Inheriting tenants will test the best of us.  If you don’t have the mindset, an understanding of the situation, and skills to work with your newfound position positively, it can be fraught with problems, risks, and bad outcomes.

Here are some useful tips you can use to ensure a smooth transition with your inherited tenants.

#1—Having a Great Mindset

The first thing is to check your mindset about the situation.  Are you starting with an attitude of defeat, hardship, and waiting to “deal” with everyone?  If you go into your inherited situation with this mindset, it will be difficult.

Instead, work to adopt a mindset of what’s possible with your tenants.
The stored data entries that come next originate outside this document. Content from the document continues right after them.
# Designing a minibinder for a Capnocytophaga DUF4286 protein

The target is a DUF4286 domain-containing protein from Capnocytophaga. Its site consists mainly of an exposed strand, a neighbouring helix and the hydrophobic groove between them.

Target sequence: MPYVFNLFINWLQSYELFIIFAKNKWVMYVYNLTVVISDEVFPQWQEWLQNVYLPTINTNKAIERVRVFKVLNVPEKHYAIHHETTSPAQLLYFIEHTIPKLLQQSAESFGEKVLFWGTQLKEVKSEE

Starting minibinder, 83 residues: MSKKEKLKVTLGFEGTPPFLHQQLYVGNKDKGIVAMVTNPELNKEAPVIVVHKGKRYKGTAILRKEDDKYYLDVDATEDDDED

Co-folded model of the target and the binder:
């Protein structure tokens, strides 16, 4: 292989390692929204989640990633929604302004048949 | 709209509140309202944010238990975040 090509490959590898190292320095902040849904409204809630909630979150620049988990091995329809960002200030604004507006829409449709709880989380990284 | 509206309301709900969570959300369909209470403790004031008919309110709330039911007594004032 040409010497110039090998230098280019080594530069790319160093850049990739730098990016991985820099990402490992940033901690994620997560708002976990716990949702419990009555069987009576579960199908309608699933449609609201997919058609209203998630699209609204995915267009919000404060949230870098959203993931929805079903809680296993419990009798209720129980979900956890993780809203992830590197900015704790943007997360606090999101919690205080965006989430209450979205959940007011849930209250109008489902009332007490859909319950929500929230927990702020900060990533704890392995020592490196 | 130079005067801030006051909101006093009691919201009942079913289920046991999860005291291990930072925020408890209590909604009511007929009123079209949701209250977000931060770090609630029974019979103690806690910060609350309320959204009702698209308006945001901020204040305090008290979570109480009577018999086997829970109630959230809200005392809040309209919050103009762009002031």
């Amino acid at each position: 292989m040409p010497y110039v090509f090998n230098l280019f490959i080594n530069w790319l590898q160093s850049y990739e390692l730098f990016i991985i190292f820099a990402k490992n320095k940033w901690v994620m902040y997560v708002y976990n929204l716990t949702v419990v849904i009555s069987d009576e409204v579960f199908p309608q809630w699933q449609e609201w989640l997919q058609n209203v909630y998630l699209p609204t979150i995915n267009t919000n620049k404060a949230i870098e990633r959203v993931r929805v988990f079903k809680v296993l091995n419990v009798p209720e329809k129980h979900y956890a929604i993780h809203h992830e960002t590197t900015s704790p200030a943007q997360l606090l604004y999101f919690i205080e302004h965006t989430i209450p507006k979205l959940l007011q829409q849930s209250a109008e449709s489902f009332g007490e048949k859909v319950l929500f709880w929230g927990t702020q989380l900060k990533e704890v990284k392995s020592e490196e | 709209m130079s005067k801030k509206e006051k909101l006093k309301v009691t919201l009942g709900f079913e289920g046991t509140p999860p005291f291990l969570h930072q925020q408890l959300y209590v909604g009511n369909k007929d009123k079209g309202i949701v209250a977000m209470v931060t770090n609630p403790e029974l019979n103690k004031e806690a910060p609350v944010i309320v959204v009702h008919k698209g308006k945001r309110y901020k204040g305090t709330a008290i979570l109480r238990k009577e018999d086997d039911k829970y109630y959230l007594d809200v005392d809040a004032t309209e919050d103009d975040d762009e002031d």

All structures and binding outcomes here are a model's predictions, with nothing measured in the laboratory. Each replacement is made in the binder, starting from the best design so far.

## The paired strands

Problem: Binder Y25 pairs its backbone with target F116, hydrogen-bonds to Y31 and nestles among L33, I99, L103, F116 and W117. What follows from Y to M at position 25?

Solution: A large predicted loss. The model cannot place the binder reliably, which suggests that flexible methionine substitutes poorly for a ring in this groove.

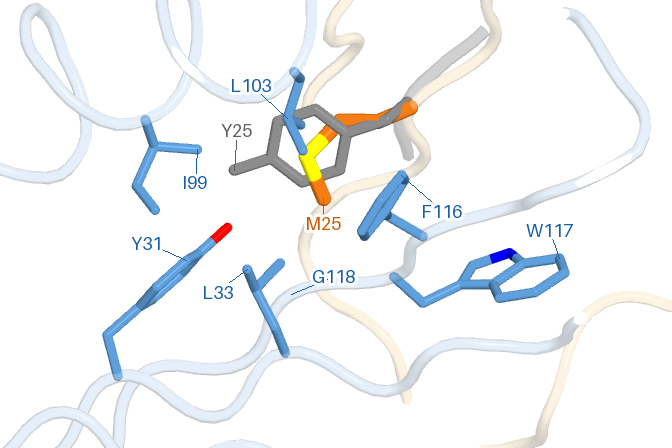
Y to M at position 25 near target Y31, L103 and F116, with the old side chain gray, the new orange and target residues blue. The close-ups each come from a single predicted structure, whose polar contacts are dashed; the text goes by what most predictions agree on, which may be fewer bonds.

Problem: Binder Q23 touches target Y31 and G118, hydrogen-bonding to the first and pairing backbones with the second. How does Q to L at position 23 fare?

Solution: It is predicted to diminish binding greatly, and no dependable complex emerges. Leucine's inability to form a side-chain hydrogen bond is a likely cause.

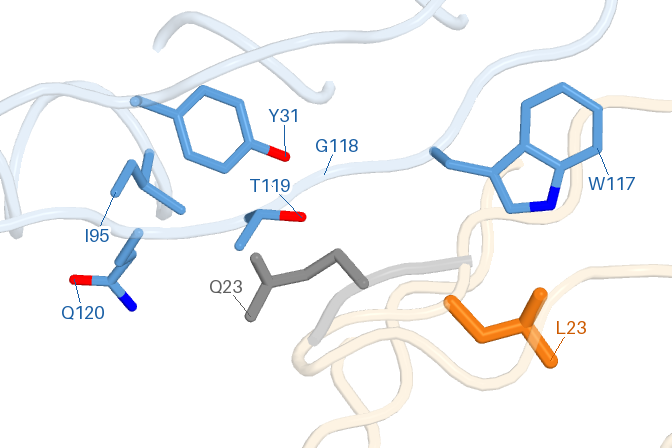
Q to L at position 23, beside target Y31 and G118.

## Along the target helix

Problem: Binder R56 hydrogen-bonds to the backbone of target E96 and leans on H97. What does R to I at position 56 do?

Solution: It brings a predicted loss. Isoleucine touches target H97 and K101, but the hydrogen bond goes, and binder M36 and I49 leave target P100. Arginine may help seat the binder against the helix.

Then, taking over can be a smooth rollout with outcomes you desire—on-time rent payment, tenants who are respectful of the property, and long-term leases.

Having a mindset of what you can do to make a smooth transition starts with understanding what you can do to make inheriting tenants a positive experience for everyone.

#2—Get an Estoppel Certificate

First, as an owner inheriting tenants, you must be concerned with an Estoppel Certificate.

When a multifamily property owner is selling or refinancing the property, they will use an Estoppel Certificate. It’s an essential piece of buy or lender’s due diligence. It is a simple, one-page form that tenants fill out to let the new landlord know the terms of their lease—to the best of their knowledge.  (million acres—A Motley Fool Service, 2020, What Is an Estoppel Certificate, and When Might It be Required, (https://www.millionacres.com/real-estate-investing/commercial-real-estate/what-estoppel-certificate-and-when-might-it-be-required/)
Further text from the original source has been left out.